Input material: Begin

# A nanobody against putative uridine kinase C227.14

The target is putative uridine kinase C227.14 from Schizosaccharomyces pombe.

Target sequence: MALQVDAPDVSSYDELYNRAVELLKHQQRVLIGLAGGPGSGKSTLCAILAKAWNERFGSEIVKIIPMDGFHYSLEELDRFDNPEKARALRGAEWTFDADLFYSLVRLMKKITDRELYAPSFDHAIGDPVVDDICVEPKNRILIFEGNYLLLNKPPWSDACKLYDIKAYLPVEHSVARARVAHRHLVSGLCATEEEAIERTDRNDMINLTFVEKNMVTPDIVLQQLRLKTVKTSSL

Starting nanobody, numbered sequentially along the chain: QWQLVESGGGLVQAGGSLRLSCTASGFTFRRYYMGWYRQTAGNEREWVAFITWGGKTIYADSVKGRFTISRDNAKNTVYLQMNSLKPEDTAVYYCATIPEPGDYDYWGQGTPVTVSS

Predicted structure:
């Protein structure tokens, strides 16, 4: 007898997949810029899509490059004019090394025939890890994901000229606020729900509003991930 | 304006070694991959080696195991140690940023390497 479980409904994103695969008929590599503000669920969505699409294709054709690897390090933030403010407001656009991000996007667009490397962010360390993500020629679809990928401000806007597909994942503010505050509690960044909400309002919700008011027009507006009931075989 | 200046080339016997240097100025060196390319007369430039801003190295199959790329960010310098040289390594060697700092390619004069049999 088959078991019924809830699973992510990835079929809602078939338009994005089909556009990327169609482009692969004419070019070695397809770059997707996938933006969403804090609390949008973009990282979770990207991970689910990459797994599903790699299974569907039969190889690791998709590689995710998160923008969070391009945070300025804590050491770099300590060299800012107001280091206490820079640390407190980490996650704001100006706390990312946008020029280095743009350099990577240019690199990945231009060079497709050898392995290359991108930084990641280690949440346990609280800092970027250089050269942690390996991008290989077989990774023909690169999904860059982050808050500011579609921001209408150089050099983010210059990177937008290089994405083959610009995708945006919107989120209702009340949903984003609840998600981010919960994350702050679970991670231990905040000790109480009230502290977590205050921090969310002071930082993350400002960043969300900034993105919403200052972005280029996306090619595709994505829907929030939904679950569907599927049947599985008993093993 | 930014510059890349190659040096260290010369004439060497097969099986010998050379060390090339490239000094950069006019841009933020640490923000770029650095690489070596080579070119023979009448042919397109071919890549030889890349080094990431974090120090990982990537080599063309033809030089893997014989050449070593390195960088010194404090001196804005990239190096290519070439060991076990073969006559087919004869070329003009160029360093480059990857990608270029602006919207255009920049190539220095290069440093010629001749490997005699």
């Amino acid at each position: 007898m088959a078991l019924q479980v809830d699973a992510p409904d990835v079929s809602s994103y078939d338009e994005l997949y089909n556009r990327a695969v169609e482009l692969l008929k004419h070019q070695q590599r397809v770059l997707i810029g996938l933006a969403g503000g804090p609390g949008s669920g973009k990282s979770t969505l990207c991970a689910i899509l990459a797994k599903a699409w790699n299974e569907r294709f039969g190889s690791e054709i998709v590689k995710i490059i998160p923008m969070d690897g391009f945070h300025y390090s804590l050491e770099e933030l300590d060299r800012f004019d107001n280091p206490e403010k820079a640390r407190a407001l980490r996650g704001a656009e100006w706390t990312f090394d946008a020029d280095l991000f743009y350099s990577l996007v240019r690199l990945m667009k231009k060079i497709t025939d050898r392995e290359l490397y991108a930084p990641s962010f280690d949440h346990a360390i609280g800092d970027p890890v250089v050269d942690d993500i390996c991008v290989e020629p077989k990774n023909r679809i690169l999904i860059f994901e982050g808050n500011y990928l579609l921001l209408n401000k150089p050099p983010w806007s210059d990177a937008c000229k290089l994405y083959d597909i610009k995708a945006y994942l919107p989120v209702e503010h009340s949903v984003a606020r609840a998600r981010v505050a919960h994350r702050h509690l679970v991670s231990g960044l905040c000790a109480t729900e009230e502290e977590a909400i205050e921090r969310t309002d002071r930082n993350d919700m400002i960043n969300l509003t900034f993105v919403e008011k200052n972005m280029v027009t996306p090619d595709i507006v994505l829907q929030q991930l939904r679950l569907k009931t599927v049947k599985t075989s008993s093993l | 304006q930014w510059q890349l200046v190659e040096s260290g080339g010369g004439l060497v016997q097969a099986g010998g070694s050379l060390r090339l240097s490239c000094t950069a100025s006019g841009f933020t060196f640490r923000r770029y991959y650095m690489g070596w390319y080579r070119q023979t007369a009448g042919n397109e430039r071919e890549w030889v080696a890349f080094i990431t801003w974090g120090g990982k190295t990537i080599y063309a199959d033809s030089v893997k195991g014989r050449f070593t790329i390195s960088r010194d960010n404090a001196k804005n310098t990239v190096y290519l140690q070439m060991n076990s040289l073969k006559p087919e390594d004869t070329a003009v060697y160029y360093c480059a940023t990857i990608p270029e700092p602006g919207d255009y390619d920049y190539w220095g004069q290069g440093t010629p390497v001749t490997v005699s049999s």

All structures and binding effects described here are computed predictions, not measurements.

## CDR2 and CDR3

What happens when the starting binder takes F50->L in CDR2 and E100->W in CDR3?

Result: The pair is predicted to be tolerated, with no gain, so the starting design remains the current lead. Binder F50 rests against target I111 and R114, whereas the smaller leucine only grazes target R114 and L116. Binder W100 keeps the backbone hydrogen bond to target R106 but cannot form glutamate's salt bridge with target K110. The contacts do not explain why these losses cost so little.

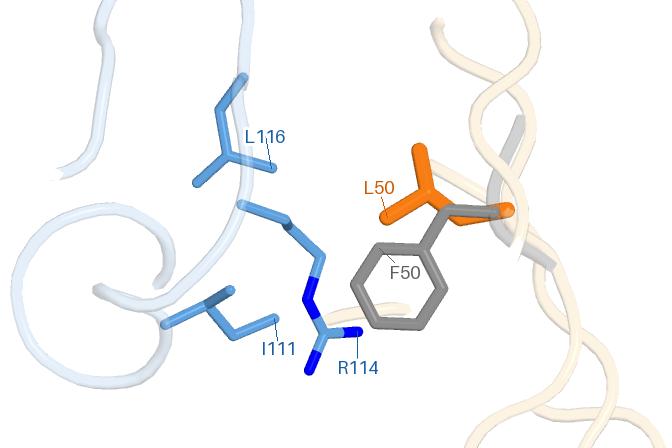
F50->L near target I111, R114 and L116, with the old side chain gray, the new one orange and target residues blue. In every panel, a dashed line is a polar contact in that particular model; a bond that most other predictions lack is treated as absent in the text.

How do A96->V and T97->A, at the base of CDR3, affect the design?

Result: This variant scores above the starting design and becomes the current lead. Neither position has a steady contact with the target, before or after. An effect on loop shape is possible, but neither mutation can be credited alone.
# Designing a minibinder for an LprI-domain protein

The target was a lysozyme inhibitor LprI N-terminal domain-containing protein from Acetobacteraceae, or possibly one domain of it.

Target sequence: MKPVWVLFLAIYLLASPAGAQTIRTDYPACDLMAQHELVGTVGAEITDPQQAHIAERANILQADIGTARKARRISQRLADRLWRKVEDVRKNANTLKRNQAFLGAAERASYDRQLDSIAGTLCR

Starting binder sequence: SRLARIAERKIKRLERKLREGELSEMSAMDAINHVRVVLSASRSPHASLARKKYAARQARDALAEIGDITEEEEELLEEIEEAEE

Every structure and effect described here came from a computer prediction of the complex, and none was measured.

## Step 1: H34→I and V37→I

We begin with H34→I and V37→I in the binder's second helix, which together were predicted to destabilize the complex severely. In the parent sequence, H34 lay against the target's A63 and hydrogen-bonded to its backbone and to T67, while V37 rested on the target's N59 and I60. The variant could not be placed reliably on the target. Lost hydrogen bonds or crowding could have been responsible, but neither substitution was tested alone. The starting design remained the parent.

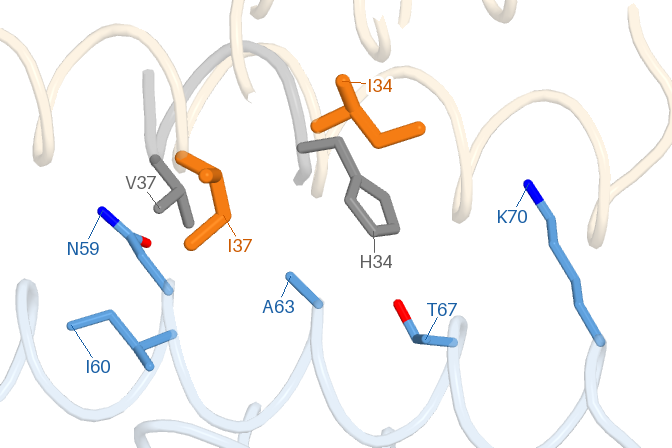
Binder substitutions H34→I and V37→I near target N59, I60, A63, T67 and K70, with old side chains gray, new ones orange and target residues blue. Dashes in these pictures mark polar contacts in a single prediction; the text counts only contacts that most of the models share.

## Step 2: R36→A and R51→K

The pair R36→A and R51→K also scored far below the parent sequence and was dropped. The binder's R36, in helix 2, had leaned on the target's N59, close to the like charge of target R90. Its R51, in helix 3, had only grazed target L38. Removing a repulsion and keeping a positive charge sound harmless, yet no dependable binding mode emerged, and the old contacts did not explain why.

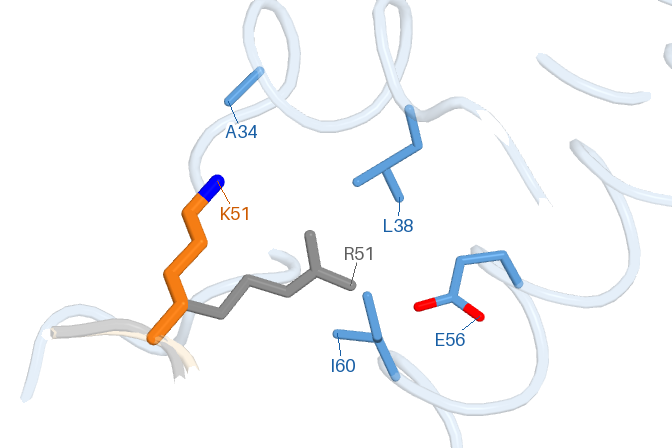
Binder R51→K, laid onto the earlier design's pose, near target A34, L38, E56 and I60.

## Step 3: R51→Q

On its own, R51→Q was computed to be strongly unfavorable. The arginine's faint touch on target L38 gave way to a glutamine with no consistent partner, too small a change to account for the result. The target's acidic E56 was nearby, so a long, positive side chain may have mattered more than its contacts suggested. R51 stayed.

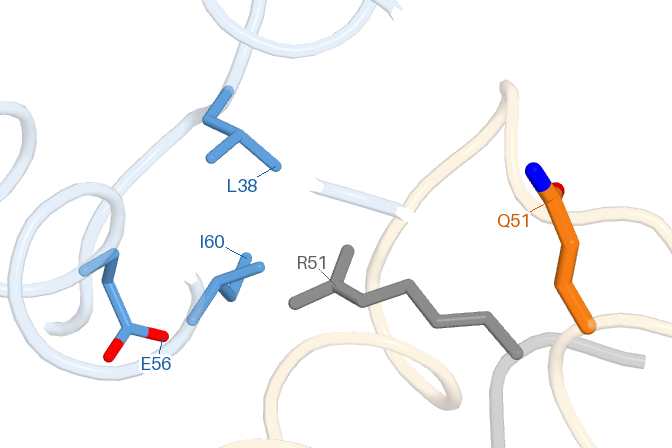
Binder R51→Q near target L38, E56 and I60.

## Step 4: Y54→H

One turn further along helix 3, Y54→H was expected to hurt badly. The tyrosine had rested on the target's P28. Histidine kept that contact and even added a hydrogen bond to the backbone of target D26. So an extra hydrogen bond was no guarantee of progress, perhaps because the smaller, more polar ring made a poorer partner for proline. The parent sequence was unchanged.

Input material: End

Gather all lines from the listing above in which "Step" occurs.

_Your response_.
## Step 1: H34→I and V37→I
## Step 2: R36→A and R51→K
## Step 3: R51→Q
## Step 4: Y54→H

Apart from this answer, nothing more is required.